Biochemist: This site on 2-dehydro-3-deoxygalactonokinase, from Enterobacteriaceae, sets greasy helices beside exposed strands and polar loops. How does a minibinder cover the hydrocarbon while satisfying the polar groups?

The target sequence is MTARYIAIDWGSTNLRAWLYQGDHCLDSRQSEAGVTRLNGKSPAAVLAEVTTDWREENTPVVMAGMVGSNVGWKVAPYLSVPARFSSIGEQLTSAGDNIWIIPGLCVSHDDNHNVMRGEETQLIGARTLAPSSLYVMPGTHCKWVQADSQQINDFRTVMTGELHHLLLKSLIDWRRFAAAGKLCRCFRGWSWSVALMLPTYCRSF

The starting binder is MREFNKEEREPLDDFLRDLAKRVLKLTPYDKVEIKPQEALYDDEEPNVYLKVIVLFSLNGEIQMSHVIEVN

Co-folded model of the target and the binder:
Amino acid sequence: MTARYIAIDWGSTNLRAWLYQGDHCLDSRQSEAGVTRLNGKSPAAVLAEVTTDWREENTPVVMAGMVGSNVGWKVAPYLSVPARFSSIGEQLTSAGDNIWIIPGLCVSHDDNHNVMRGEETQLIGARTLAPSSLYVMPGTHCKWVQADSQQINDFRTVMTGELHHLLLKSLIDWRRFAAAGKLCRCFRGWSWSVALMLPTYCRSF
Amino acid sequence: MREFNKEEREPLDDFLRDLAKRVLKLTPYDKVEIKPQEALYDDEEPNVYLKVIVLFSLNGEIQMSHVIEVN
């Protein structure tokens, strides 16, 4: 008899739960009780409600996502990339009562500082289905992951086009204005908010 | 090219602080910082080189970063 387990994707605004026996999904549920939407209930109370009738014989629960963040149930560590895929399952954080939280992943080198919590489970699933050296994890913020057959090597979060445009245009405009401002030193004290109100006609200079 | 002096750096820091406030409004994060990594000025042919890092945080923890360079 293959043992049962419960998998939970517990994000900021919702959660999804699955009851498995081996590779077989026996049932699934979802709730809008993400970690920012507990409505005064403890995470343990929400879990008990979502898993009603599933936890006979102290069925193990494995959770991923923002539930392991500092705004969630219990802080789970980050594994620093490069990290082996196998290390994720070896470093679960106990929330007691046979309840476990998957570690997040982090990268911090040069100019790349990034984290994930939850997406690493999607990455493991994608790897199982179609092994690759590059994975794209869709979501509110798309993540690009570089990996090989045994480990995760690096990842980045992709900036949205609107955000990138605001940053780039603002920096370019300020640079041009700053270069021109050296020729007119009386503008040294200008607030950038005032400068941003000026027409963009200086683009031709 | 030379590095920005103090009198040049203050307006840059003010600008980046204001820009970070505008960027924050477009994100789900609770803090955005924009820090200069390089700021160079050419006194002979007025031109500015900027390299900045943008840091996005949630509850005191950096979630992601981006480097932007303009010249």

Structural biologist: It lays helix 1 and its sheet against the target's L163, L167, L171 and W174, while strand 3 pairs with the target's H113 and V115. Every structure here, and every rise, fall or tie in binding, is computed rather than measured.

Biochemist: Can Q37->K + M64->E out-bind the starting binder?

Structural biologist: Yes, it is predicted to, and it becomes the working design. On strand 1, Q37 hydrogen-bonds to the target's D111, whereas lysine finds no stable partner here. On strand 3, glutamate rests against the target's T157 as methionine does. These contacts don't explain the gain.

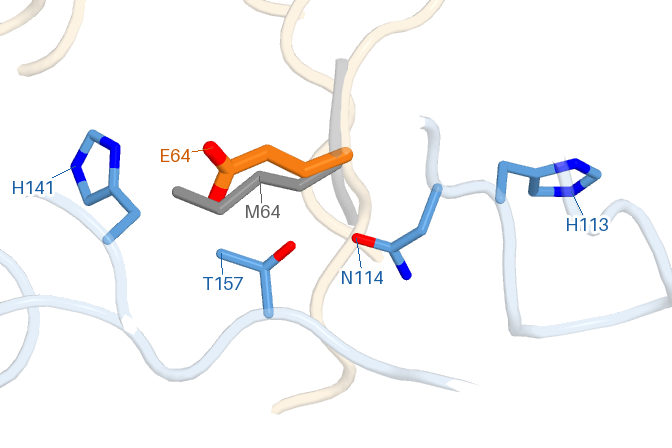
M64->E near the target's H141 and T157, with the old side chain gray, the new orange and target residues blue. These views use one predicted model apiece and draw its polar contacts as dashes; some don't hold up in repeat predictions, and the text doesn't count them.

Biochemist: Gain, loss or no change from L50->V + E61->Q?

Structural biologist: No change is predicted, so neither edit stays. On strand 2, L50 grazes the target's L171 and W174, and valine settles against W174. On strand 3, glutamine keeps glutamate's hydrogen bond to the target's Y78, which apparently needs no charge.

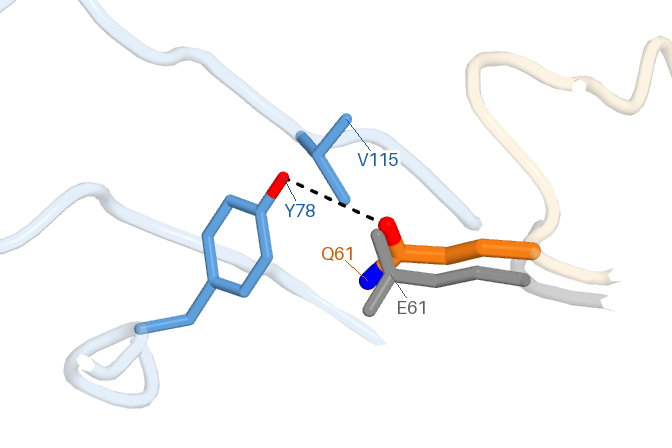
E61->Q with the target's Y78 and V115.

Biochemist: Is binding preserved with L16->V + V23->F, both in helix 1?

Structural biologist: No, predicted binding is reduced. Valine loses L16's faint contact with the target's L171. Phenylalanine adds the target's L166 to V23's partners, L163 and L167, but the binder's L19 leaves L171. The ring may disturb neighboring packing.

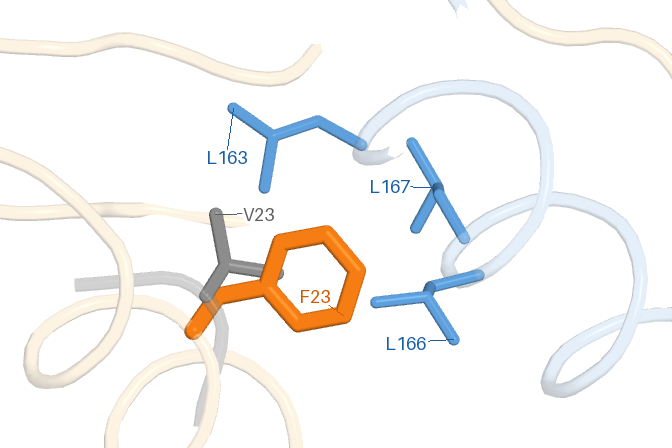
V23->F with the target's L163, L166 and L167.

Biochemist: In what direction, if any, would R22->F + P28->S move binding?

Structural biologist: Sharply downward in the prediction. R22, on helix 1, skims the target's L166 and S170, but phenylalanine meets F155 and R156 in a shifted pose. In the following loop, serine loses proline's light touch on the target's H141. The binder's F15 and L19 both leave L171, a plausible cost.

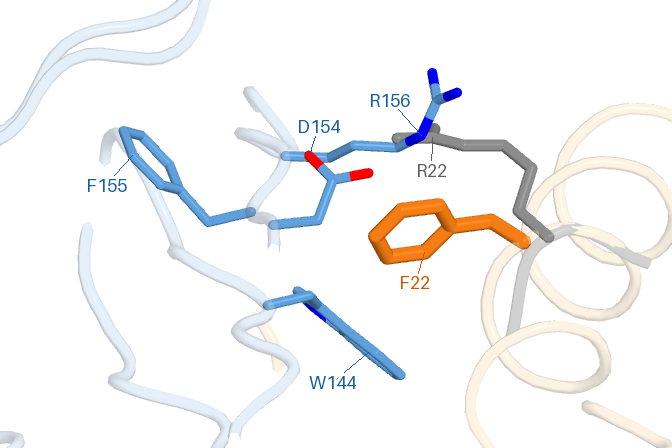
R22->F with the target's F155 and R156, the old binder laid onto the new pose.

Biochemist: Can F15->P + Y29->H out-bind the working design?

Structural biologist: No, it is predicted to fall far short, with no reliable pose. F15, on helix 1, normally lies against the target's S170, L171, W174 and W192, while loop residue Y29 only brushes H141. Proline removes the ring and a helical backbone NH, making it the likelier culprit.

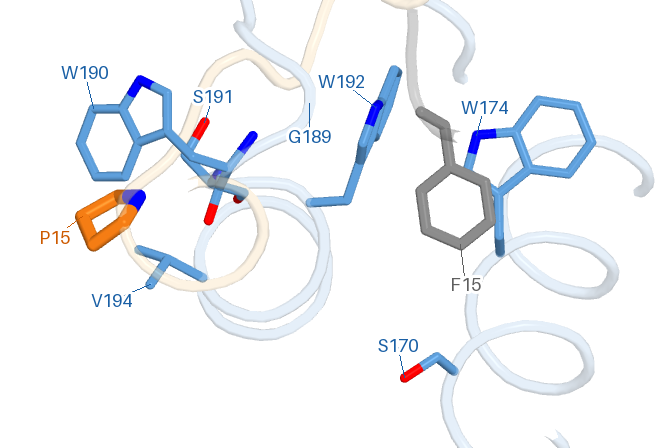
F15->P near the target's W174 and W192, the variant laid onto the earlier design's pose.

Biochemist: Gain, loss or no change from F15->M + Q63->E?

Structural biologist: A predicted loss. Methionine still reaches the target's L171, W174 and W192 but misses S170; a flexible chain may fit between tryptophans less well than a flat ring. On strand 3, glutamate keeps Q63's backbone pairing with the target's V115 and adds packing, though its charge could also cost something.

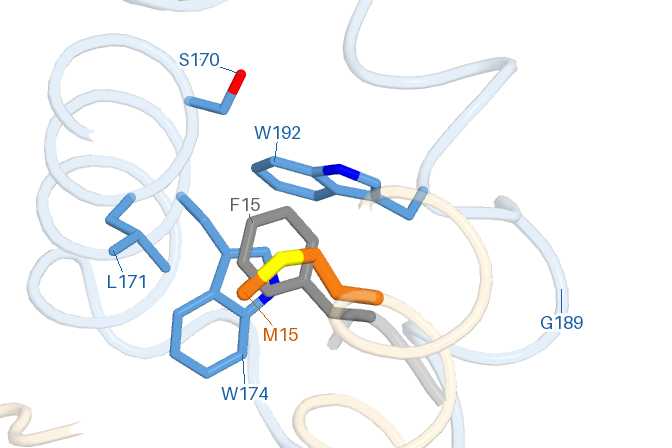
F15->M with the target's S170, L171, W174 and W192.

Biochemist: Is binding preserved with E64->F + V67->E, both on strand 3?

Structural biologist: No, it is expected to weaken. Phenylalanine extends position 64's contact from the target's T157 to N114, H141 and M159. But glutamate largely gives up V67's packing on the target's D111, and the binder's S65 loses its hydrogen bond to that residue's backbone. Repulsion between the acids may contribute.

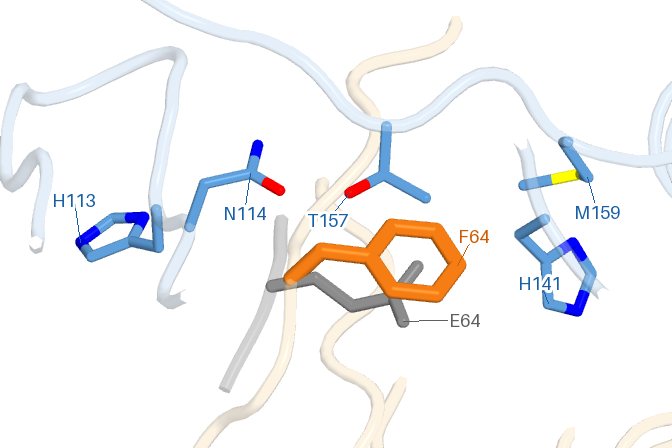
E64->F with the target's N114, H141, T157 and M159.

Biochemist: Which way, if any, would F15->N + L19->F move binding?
-*-*-
Take the entries above and copy out all lines with the string "Biochemist".

SOLUTION BELOW -
Biochemist: This site on 2-dehydro-3-deoxygalactonokinase, from Enterobacteriaceae, sets greasy helices beside exposed strands and polar loops. How does a minibinder cover the hydrocarbon while satisfying the polar groups?
Biochemist: Can Q37->K + M64->E out-bind the starting binder?
Biochemist: Gain, loss or no change from L50->V + E61->Q?
Biochemist: Is binding preserved with L16->V + V23->F, both in helix 1?
Biochemist: In what direction, if any, would R22->F + P28->S move binding?
Biochemist: Can F15->P + Y29->H out-bind the working design?
Biochemist: Gain, loss or no change from F15->M + Q63->E?
Biochemist: Is binding preserved with E64->F + V67->E, both on strand 3?
Biochemist: Which way, if any, would F15->N + L19->F move binding?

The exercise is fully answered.